Jorge was my husband for 25 years, until he vanished into another time and space. He made his departure on New Year's eve, 2010, after a long and remarkable life of inspired storytelling. I've attempted to recount a few of his most important tales, along with stories and poetry from our life together, in the book Soft Brushes with Death, https://www.amazon.com/Soft-Brushes-Death-Espinet-Primer/dp/1475144601

An audio recording of selections from the same book: https://www.youtube.com/watch?v=A0PQlVQLF18&t=7s




A Crazy Possibility

Lyrics:


Just looking around me

I'm ready to scream

What am I doing

in this chaotic dream?

Why can't I be elsewhere

happy and free

the way I was told

life was supposed to be?


Chorus:

Happy and free yeah

happy and free

the way she was told

life is supposed to be!

 

Then I hear a whisper 

right up close to me:

"Look deep inside

and you just might see

there are no victims 

in this reality..."

And I look all around me -

No one here but me!


Chorus:

No one there at all,

no one there but she,

said there are no victims

in this reality!

 



 


Then I start to wonder

if it really could be

that if I embrace

my insanity

accept my dis-ease

and my fragility

I'll find deep inside 

that I truly am free?


Chorus:

It doesn't seem likely

but it just might be

Yes she just might find 

that she truly is free

 

I seem to remember

we came seeded with light

impossible bundles

of squirming delight

spiraling inward

from beyond the stars 

impelled from within

to become who we are


Chorus:

Spiraling inward

from beyond the stars 

impelled from within

to become who they are



Maybe in the process

I forgot my own name

but battling my demons

I strengthen my faith

and now I can see

a new reality

where I exist for you

and you exist for me 


Chorus:

Oh yes, I exist for you

and you exist for me

that's why we're here

in this reality!

 

Then looking around me

here's what I see:

a whole crazy world

full of possibility

where we care for each other

me for you and you for me 

'cause that's the way

life is supposed to be -


Chorus:

Yeah, that's the way

life is supposed to be

we're here for each other

in this reality

that's just the way

life is supposed to be!


Walt & me

Walt and I were already in our mid-sixties when we met.

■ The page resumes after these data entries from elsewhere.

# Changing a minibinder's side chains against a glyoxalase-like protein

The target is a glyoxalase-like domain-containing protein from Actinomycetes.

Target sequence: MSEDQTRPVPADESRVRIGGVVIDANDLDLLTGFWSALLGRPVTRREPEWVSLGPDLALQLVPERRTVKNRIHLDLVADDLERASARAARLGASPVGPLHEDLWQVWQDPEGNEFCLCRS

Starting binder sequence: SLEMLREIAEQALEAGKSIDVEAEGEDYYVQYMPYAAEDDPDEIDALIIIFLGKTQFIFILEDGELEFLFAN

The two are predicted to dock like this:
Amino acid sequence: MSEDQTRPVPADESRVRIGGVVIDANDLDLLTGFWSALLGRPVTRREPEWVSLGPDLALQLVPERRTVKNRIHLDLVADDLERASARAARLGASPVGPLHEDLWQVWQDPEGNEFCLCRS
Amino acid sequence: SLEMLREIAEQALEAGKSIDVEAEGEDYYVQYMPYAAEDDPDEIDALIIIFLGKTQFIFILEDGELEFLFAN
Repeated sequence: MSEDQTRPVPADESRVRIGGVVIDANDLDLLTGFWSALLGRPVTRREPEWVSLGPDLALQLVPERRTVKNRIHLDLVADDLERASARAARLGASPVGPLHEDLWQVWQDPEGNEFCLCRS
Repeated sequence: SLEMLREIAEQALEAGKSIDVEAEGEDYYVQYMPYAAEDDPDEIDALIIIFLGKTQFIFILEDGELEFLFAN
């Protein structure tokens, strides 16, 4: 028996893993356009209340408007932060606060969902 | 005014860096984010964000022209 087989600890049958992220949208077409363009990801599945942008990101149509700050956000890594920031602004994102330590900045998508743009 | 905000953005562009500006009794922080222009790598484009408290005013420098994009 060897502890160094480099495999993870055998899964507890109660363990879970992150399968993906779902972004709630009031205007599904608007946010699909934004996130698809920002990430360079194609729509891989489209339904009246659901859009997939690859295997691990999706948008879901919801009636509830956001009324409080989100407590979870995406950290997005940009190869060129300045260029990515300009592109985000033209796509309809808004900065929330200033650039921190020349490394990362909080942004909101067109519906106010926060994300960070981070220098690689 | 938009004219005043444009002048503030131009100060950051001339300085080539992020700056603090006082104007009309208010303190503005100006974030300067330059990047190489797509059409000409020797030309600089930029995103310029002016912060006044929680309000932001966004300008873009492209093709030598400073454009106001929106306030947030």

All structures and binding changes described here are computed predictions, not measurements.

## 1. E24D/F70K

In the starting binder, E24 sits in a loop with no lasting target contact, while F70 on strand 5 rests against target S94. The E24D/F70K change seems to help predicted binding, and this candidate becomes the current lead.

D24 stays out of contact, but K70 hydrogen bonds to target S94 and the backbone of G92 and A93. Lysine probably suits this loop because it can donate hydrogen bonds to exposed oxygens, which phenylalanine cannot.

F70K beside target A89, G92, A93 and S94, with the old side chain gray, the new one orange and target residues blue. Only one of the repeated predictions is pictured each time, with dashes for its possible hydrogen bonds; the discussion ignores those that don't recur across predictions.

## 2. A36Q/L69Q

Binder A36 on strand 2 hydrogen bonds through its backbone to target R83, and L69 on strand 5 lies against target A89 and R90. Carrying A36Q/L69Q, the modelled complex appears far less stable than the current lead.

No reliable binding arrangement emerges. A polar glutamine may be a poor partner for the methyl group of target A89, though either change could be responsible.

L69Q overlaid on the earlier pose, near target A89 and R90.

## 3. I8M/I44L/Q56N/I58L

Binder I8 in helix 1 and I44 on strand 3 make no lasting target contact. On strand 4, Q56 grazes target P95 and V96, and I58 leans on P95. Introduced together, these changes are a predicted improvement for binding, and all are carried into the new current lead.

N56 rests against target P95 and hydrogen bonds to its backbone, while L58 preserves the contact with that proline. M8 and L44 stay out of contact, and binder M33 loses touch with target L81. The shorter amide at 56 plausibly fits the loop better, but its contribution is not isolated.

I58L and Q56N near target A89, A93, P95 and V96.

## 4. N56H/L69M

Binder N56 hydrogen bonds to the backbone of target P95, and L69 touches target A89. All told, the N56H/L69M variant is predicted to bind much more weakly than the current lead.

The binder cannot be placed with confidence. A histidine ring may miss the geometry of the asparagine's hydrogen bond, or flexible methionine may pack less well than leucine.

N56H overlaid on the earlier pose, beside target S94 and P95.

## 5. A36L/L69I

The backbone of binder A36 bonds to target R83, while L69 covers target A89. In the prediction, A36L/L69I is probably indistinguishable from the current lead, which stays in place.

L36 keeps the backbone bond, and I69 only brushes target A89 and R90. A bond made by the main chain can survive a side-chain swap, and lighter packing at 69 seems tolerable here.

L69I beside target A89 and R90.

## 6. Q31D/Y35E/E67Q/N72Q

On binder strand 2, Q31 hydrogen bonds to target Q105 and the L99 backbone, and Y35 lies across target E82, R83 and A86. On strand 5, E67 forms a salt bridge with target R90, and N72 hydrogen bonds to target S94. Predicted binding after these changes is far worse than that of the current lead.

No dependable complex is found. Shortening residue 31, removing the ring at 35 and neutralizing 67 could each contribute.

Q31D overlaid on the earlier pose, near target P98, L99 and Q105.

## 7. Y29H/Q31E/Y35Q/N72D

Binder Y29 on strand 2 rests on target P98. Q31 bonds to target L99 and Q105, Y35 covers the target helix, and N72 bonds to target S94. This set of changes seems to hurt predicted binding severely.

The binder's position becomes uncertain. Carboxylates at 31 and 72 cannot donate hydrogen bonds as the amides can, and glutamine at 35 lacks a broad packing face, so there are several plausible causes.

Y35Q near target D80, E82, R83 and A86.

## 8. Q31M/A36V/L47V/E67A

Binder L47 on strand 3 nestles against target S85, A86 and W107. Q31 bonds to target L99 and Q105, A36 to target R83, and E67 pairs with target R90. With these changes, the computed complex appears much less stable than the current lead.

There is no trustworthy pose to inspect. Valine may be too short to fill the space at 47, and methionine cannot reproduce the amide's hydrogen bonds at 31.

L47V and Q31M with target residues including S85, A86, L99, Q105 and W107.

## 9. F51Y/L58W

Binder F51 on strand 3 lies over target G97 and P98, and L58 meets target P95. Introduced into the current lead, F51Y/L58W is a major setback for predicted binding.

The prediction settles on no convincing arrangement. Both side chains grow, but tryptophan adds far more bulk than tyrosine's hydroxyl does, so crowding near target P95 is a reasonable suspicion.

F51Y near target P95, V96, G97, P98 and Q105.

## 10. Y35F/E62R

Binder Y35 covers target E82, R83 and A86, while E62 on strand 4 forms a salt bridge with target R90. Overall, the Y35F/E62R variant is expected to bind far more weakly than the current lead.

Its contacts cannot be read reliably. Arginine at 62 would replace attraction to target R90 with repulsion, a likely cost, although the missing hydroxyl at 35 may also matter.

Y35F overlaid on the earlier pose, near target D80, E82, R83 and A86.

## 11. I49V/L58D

But our relationship never got old - he had a love of life, a brilliant, skeptical mind, and a crazy sense of humor that kept me laughing and on my toes for ten sweet years. He stuck around until the day after my 75th biirthday, when he followed my beloved Jorge, my parents, and many other dear ones into the great adventure-mystery that awaits us all in another time and space.

By the time Walt disappeared, he was ready to go. He'd spent his last four years battling amyloidosis, an illness that anyone with less single-minded stubbornness would have succumbed to much sooner. He stuck it out partly because he loved me and hated to think of me alone - but mostly because he had a mission: to become an "Amyloidosis Evangelist."

He plunged into this late-blooming mission in life when he learned that if he'd been diagnosed early enough, at the onset of his symptoms, his case needn't have been terminal. 

Instead of getting depressed by this news, he was struck by a wonderful possibility: what if he could learn enough to educate others about the illness, so they might have a chance to avoid the same fate? 

And that is what he set out to do. Over the next four years, he turned his  misfortune into a way to give his very best to the world. No one was allowed to leave his presence without learning about amyloidosis and its telltale signs. He got to be so well-informed that he often knew more than the many doctors he went to, and he was regularly sought out as a speaker by companies like Pfizer and others dedicated to finding a cure. 

He poured himself into his mission until he was too sick to use his laptop. And even after that, all the way up to his peaceful passing in his sleep, he expressed only gratitude for the work he'd been able to do, which had given such profound meaning to both his life and his death.